▶ [Task objective]: Leaving out the images, return the data below exactly as it is written.

▶ [Data to examine]:
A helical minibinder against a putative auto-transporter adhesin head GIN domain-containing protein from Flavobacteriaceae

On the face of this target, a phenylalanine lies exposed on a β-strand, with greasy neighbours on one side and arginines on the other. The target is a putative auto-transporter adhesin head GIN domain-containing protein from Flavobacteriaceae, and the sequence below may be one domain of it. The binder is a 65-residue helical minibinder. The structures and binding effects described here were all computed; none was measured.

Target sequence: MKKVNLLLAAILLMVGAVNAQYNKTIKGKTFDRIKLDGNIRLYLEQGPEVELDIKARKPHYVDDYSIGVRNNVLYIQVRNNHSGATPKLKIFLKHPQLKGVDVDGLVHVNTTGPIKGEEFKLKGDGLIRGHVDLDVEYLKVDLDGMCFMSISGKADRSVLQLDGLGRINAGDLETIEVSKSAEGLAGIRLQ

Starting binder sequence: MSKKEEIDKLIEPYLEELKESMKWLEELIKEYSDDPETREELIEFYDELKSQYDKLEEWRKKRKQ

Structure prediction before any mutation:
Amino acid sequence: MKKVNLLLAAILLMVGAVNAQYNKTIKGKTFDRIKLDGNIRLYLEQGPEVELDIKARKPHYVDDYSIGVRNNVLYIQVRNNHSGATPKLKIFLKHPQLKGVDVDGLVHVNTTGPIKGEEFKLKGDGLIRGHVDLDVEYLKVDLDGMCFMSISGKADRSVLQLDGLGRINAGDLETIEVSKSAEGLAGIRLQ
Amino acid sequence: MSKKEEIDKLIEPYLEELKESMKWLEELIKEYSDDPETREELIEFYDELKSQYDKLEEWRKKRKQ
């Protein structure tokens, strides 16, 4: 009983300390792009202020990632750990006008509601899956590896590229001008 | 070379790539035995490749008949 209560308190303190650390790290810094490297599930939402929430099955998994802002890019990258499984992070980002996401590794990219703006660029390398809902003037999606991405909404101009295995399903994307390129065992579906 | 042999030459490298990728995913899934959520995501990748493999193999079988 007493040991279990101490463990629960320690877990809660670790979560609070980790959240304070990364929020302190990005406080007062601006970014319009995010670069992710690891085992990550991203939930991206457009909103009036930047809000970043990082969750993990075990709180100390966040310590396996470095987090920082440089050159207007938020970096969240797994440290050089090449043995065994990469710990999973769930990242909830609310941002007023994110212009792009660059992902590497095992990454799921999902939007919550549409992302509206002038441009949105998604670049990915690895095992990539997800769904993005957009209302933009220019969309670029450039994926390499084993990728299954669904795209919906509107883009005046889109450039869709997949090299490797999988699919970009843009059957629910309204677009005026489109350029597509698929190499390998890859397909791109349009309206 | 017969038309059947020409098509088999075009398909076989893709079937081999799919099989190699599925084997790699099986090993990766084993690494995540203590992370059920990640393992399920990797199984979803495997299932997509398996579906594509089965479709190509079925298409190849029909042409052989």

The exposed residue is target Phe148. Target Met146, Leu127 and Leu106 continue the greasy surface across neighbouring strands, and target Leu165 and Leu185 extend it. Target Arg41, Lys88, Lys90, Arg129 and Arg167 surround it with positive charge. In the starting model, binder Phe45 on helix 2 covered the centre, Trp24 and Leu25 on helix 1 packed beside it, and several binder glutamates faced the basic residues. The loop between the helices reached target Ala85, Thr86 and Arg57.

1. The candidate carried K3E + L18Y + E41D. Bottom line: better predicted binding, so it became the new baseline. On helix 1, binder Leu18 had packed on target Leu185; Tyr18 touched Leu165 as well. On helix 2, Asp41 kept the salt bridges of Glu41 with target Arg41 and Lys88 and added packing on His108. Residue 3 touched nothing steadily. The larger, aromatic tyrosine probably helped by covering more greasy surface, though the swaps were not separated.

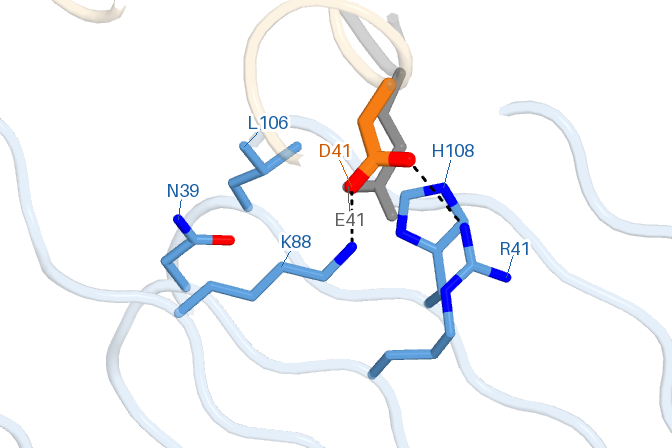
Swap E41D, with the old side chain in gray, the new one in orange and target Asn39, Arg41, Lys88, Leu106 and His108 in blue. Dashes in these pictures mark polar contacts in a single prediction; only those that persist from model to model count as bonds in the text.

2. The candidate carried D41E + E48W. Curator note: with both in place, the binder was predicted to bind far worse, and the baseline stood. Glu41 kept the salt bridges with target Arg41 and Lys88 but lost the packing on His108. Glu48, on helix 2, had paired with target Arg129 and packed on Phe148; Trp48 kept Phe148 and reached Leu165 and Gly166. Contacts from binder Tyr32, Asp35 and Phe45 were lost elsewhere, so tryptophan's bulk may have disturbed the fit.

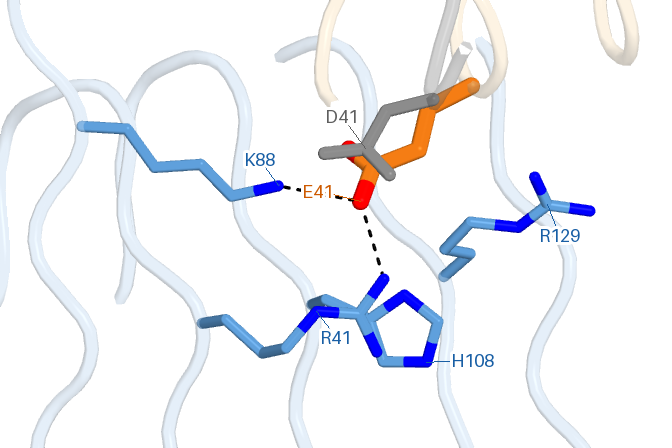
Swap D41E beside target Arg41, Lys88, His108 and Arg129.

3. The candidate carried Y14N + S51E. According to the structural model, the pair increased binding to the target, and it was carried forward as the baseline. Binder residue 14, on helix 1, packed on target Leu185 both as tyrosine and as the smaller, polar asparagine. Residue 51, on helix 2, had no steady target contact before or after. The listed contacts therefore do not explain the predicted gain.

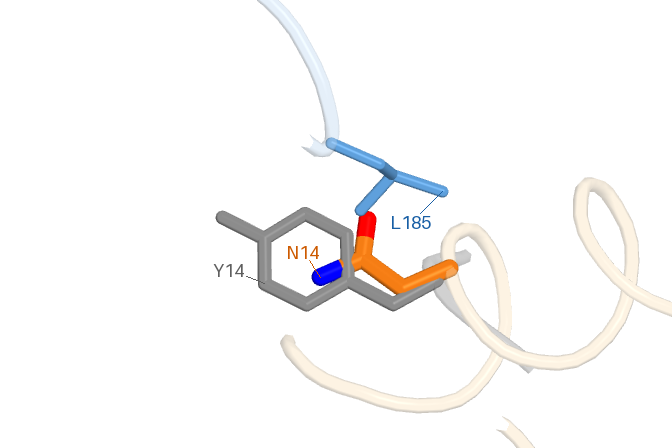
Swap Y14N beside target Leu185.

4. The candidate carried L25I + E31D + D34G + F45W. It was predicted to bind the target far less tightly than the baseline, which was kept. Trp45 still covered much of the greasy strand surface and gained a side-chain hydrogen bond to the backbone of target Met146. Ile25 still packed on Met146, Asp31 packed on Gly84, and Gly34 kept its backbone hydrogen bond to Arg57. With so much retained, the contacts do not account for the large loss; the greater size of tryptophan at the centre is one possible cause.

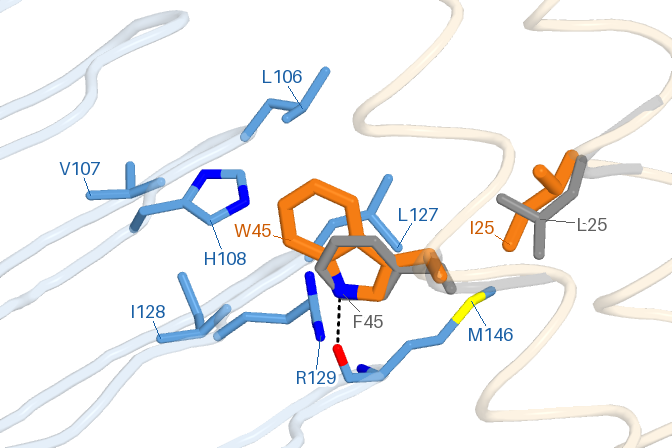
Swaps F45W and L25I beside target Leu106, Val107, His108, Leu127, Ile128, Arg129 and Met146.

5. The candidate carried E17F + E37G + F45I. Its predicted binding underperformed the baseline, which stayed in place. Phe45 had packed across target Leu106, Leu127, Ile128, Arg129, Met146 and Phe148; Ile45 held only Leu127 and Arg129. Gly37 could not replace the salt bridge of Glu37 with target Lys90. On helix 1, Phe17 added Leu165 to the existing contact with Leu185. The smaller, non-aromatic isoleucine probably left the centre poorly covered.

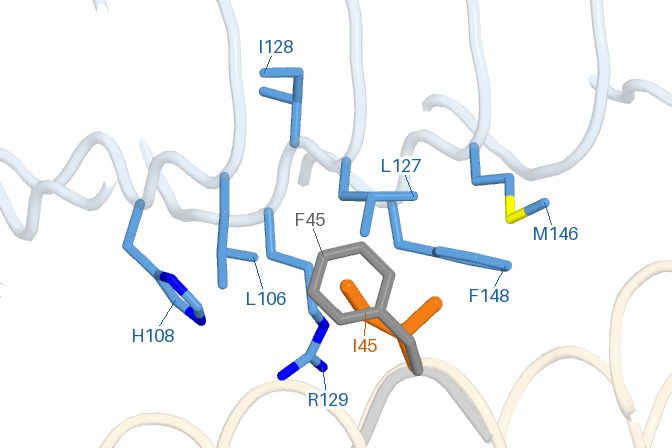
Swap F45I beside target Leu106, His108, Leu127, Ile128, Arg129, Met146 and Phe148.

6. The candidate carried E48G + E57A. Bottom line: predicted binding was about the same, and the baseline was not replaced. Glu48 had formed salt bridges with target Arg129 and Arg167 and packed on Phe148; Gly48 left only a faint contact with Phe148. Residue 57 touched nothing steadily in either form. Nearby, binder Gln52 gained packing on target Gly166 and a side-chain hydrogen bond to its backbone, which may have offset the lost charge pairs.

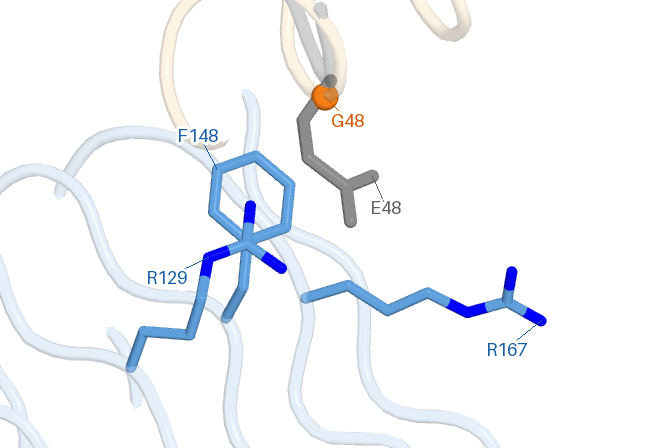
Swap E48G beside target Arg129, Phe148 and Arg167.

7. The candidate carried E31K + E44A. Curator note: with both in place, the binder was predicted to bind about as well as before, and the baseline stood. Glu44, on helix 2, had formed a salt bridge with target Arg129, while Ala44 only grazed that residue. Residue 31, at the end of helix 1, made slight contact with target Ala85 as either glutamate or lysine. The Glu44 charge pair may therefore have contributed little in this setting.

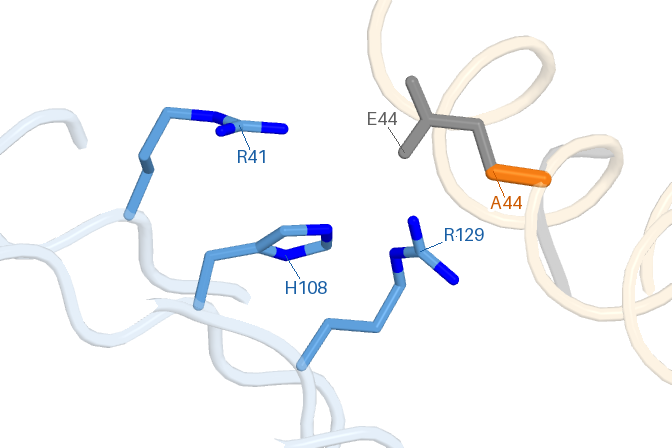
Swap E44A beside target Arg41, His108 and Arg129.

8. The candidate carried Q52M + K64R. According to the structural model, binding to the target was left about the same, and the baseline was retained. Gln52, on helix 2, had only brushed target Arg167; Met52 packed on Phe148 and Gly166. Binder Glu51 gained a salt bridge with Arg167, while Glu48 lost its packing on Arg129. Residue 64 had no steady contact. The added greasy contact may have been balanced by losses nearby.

▶ [Your solution]:
A helical minibinder against a putative auto-transporter adhesin head GIN domain-containing protein from Flavobacteriaceae

On the face of this target, a phenylalanine lies exposed on a β-strand, with greasy neighbours on one side and arginines on the other. The target is a putative auto-transporter adhesin head GIN domain-containing protein from Flavobacteriaceae, and the sequence below may be one domain of it. The binder is a 65-residue helical minibinder. The structures and binding effects described here were all computed; none was measured.

Target sequence: MKKVNLLLAAILLMVGAVNAQYNKTIKGKTFDRIKLDGNIRLYLEQGPEVELDIKARKPHYVDDYSIGVRNNVLYIQVRNNHSGATPKLKIFLKHPQLKGVDVDGLVHVNTTGPIKGEEFKLKGDGLIRGHVDLDVEYLKVDLDGMCFMSISGKADRSVLQLDGLGRINAGDLETIEVSKSAEGLAGIRLQ

Starting binder sequence: MSKKEEIDKLIEPYLEELKESMKWLEELIKEYSDDPETREELIEFYDELKSQYDKLEEWRKKRKQ

Structure prediction before any mutation:
Amino acid sequence: MKKVNLLLAAILLMVGAVNAQYNKTIKGKTFDRIKLDGNIRLYLEQGPEVELDIKARKPHYVDDYSIGVRNNVLYIQVRNNHSGATPKLKIFLKHPQLKGVDVDGLVHVNTTGPIKGEEFKLKGDGLIRGHVDLDVEYLKVDLDGMCFMSISGKADRSVLQLDGLGRINAGDLETIEVSKSAEGLAGIRLQ
Amino acid sequence: MSKKEEIDKLIEPYLEELKESMKWLEELIKEYSDDPETREELIEFYDELKSQYDKLEEWRKKRKQ
């Protein structure tokens, strides 16, 4: 009983300390792009202020990632750990006008509601899956590896590229001008 | 070379790539035995490749008949 209560308190303190650390790290810094490297599930939402929430099955998994802002890019990258499984992070980002996401590794990219703006660029390398809902003037999606991405909404101009295995399903994307390129065992579906 | 042999030459490298990728995913899934959520995501990748493999193999079988 007493040991279990101490463990629960320690877990809660670790979560609070980790959240304070990364929020302190990005406080007062601006970014319009995010670069992710690891085992990550991203939930991206457009909103009036930047809000970043990082969750993990075990709180100390966040310590396996470095987090920082440089050159207007938020970096969240797994440290050089090449043995065994990469710990999973769930990242909830609310941002007023994110212009792009660059992902590497095992990454799921999902939007919550549409992302509206002038441009949105998604670049990915690895095992990539997800769904993005957009209302933009220019969309670029450039994926390499084993990728299954669904795209919906509107883009005046889109450039869709997949090299490797999988699919970009843009059957629910309204677009005026489109350029597509698929190499390998890859397909791109349009309206 | 017969038309059947020409098509088999075009398909076989893709079937081999799919099989190699599925084997790699099986090993990766084993690494995540203590992370059920990640393992399920990797199984979803495997299932997509398996579906594509089965479709190509079925298409190849029909042409052989």

The exposed residue is target Phe148. Target Met146, Leu127 and Leu106 continue the greasy surface across neighbouring strands, and target Leu165 and Leu185 extend it. Target Arg41, Lys88, Lys90, Arg129 and Arg167 surround it with positive charge. In the starting model, binder Phe45 on helix 2 covered the centre, Trp24 and Leu25 on helix 1 packed beside it, and several binder glutamates faced the basic residues. The loop between the helices reached target Ala85, Thr86 and Arg57.

1. The candidate carried K3E + L18Y + E41D. Bottom line: better predicted binding, so it became the new baseline. On helix 1, binder Leu18 had packed on target Leu185; Tyr18 touched Leu165 as well. On helix 2, Asp41 kept the salt bridges of Glu41 with target Arg41 and Lys88 and added packing on His108. Residue 3 touched nothing steadily. The larger, aromatic tyrosine probably helped by covering more greasy surface, though the swaps were not separated.

Swap E41D, with the old side chain in gray, the new one in orange and target Asn39, Arg41, Lys88, Leu106 and His108 in blue. Dashes in these pictures mark polar contacts in a single prediction; only those that persist from model to model count as bonds in the text.

2. The candidate carried D41E + E48W. Curator note: with both in place, the binder was predicted to bind far worse, and the baseline stood. Glu41 kept the salt bridges with target Arg41 and Lys88 but lost the packing on His108. Glu48, on helix 2, had paired with target Arg129 and packed on Phe148; Trp48 kept Phe148 and reached Leu165 and Gly166. Contacts from binder Tyr32, Asp35 and Phe45 were lost elsewhere, so tryptophan's bulk may have disturbed the fit.

Swap D41E beside target Arg41, Lys88, His108 and Arg129.

3. The candidate carried Y14N + S51E. According to the structural model, the pair increased binding to the target, and it was carried forward as the baseline. Binder residue 14, on helix 1, packed on target Leu185 both as tyrosine and as the smaller, polar asparagine. Residue 51, on helix 2, had no steady target contact before or after. The listed contacts therefore do not explain the predicted gain.

Swap Y14N beside target Leu185.

4. The candidate carried L25I + E31D + D34G + F45W. It was predicted to bind the target far less tightly than the baseline, which was kept. Trp45 still covered much of the greasy strand surface and gained a side-chain hydrogen bond to the backbone of target Met146. Ile25 still packed on Met146, Asp31 packed on Gly84, and Gly34 kept its backbone hydrogen bond to Arg57. With so much retained, the contacts do not account for the large loss; the greater size of tryptophan at the centre is one possible cause.

Swaps F45W and L25I beside target Leu106, Val107, His108, Leu127, Ile128, Arg129 and Met146.

5. The candidate carried E17F + E37G + F45I. Its predicted binding underperformed the baseline, which stayed in place. Phe45 had packed across target Leu106, Leu127, Ile128, Arg129, Met146 and Phe148; Ile45 held only Leu127 and Arg129. Gly37 could not replace the salt bridge of Glu37 with target Lys90. On helix 1, Phe17 added Leu165 to the existing contact with Leu185. The smaller, non-aromatic isoleucine probably left the centre poorly covered.

Swap F45I beside target Leu106, His108, Leu127, Ile128, Arg129, Met146 and Phe148.

6. The candidate carried E48G + E57A. Bottom line: predicted binding was about the same, and the baseline was not replaced. Glu48 had formed salt bridges with target Arg129 and Arg167 and packed on Phe148; Gly48 left only a faint contact with Phe148. Residue 57 touched nothing steadily in either form. Nearby, binder Gln52 gained packing on target Gly166 and a side-chain hydrogen bond to its backbone, which may have offset the lost charge pairs.

Swap E48G beside target Arg129, Phe148 and Arg167.

7. The candidate carried E31K + E44A. Curator note: with both in place, the binder was predicted to bind about as well as before, and the baseline stood. Glu44, on helix 2, had formed a salt bridge with target Arg129, while Ala44 only grazed that residue. Residue 31, at the end of helix 1, made slight contact with target Ala85 as either glutamate or lysine. The Glu44 charge pair may therefore have contributed little in this setting.

Swap E44A beside target Arg41, His108 and Arg129.

8. The candidate carried Q52M + K64R. According to the structural model, binding to the target was left about the same, and the baseline was retained. Gln52, on helix 2, had only brushed target Arg167; Met52 packed on Phe148 and Gly166. Binder Glu51 gained a salt bridge with Arg167, while Glu48 lost its packing on Arg129. Residue 64 had no steady contact. The added greasy contact may have been balanced by losses nearby.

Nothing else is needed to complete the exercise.